What one hears from doctors’ surgeries sounds a bit unworthy: Patients who cough artificially when they enter the consulting room in order to have the corona test paid for by the health insurance company as people with alleged “symptoms”, which one needs for vacation. General practitioners feel pissed off.
Even hoteliers who go through the booking lists and try to recognize by the postcode which guests are not allowed to arrive and which are allowed to doubt the sense and understanding of the new corona rules. Now that the numbers of new infections are high and the intensive care units are filling up again with Covid-19 sufferers, it is becoming apparent that the credibility of the measures taken against the virus is always at stake.
Politics is contradicting itself: With drastic orders such as the ban on lodging, curfew or ban on celebrations, it reaps annoyed shaking of the head. But at the same time people are becoming more alert, putting on their masks again, avoiding crowds. Which is the right thing to do in the fight against the spread of the virus. The ban on accommodation with its sometimes absurd consequences can also be read as a kind of substitute act, it is the lesser evil compared to what could threaten again: the renewed complete lockdown, the closure of schools and daycare centers, hotels and restaurants.

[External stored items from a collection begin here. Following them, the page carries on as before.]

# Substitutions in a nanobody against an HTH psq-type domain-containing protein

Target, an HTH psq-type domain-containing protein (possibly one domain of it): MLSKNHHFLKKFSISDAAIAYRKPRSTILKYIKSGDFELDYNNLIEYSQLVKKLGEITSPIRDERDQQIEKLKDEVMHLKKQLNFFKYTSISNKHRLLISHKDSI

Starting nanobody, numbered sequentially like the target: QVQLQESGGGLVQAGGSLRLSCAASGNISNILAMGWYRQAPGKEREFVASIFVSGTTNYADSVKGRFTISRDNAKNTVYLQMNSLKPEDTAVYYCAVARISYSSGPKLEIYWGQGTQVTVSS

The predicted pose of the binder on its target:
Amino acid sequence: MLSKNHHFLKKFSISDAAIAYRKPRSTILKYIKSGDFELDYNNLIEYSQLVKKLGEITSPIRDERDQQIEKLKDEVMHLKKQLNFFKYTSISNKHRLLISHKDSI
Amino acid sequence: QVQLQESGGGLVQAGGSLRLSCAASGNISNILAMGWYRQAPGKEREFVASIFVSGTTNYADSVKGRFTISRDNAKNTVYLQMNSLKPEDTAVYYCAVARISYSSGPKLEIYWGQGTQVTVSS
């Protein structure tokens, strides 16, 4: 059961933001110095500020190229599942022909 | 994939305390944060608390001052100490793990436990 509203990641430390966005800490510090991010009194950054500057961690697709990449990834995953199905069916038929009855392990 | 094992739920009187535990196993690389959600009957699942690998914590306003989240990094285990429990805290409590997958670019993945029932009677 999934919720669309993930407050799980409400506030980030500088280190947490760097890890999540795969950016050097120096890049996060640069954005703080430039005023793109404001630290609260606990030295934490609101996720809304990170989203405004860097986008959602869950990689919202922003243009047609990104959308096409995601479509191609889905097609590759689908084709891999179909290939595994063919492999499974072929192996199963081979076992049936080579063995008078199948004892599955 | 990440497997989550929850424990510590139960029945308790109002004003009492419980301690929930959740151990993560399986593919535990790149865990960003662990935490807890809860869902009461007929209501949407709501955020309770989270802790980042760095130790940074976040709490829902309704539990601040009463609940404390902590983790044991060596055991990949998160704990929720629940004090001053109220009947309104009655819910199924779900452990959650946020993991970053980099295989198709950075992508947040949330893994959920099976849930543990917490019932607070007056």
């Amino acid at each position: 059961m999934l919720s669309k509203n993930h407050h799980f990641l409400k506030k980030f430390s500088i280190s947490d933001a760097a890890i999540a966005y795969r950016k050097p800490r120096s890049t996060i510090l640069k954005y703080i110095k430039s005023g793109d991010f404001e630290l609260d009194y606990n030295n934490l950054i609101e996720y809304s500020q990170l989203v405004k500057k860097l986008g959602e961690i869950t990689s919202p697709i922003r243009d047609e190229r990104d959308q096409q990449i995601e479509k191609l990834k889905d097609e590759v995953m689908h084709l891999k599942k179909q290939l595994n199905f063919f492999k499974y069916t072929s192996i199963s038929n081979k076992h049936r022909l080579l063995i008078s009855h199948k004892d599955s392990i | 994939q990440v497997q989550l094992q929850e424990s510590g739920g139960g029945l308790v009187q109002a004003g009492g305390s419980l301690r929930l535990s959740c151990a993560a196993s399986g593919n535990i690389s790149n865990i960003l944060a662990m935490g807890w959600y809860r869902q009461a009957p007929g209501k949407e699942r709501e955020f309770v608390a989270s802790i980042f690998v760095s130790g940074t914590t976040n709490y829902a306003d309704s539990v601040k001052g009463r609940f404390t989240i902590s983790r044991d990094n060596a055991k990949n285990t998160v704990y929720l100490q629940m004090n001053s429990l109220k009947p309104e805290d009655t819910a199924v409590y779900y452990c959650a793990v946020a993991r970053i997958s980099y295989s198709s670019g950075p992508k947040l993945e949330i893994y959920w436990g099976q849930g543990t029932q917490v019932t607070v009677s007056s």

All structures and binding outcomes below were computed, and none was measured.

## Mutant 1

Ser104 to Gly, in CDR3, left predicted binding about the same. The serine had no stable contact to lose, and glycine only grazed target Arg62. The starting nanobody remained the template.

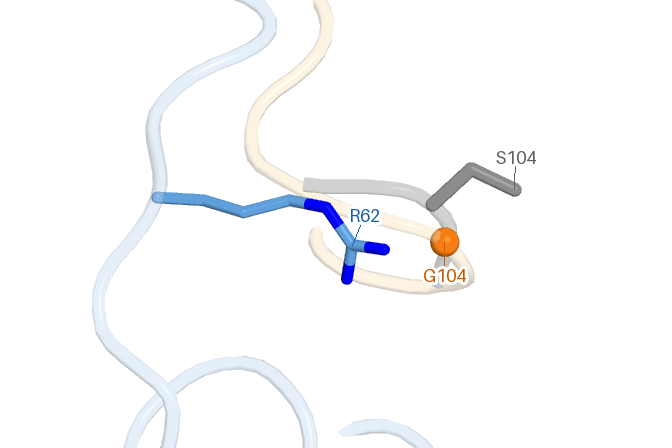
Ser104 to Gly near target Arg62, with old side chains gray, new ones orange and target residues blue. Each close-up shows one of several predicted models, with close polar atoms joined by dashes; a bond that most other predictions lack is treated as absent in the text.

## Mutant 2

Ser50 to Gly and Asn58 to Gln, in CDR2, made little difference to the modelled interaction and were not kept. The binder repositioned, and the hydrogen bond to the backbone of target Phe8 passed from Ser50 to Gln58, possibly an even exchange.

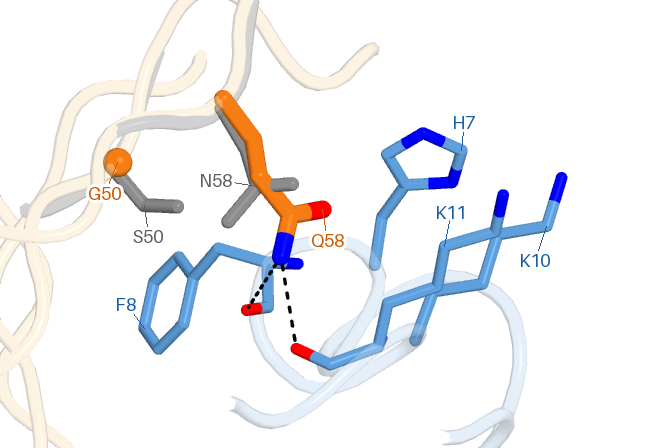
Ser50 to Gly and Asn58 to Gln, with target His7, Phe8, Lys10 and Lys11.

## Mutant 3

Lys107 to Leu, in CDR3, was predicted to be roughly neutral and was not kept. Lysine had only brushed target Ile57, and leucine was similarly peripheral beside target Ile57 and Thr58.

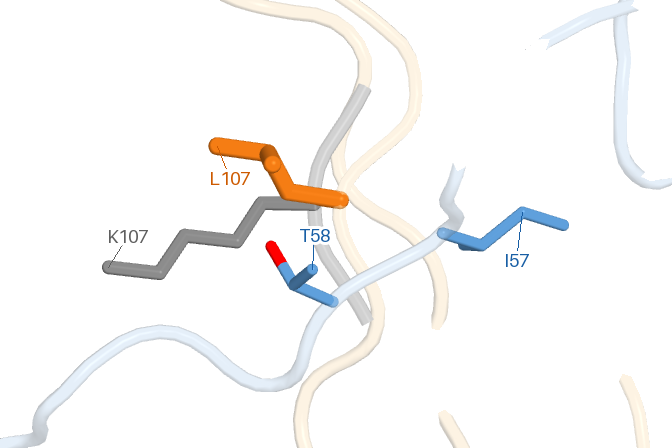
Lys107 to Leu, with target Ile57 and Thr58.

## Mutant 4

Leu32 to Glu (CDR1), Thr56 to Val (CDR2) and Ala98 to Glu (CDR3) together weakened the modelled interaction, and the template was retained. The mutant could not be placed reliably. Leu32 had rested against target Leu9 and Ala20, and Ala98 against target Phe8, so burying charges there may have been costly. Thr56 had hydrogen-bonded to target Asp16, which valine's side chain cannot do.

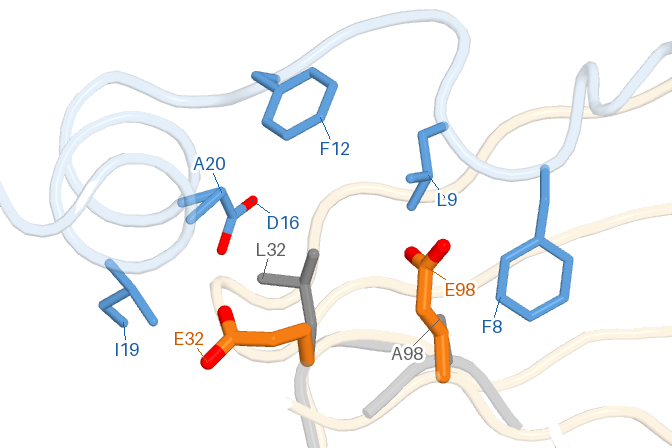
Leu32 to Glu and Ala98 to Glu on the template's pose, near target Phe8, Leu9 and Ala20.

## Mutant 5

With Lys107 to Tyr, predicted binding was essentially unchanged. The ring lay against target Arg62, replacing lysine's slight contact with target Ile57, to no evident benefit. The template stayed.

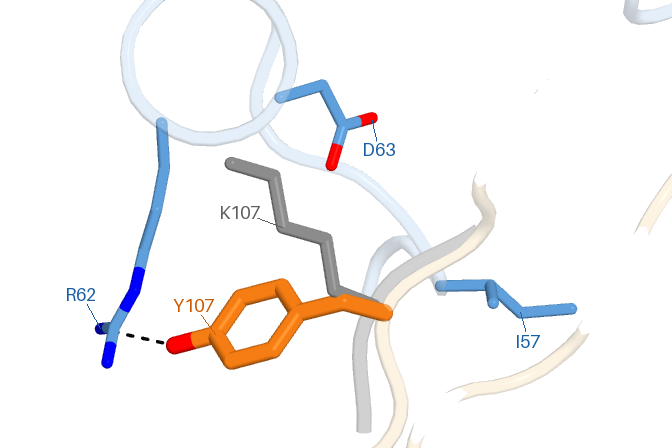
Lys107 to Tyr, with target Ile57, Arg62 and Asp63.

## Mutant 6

Nobody wants a second month-long lockdown, it would be bad for children, parents, old people, the self-employed, those working in the arts, restaurants. Instead, in Germany you may have to decide to accept something else: that there is something that is difficult to control, that there are no certainties that you would like to have. As a note, without wanting to make a comparison: For millions of people in war zones, floodplains, in drought areas, an uncertainty, a threat, is part of the feeling of survival.
Perhaps in Corona Germany you now have to develop a virtue that is otherwise unpopular in the West: patience. The burdens are back, you have to endure it. It is the task of politics to develop preventive measures and compensatory measures. Small steps, improvisation, even trial and error – such as the ban on accommodation – belong to times when you can’t even get rid of a threat. As you can see from the second wave, getting rid of the world didn’t work out. But that with the patience, it should be possible.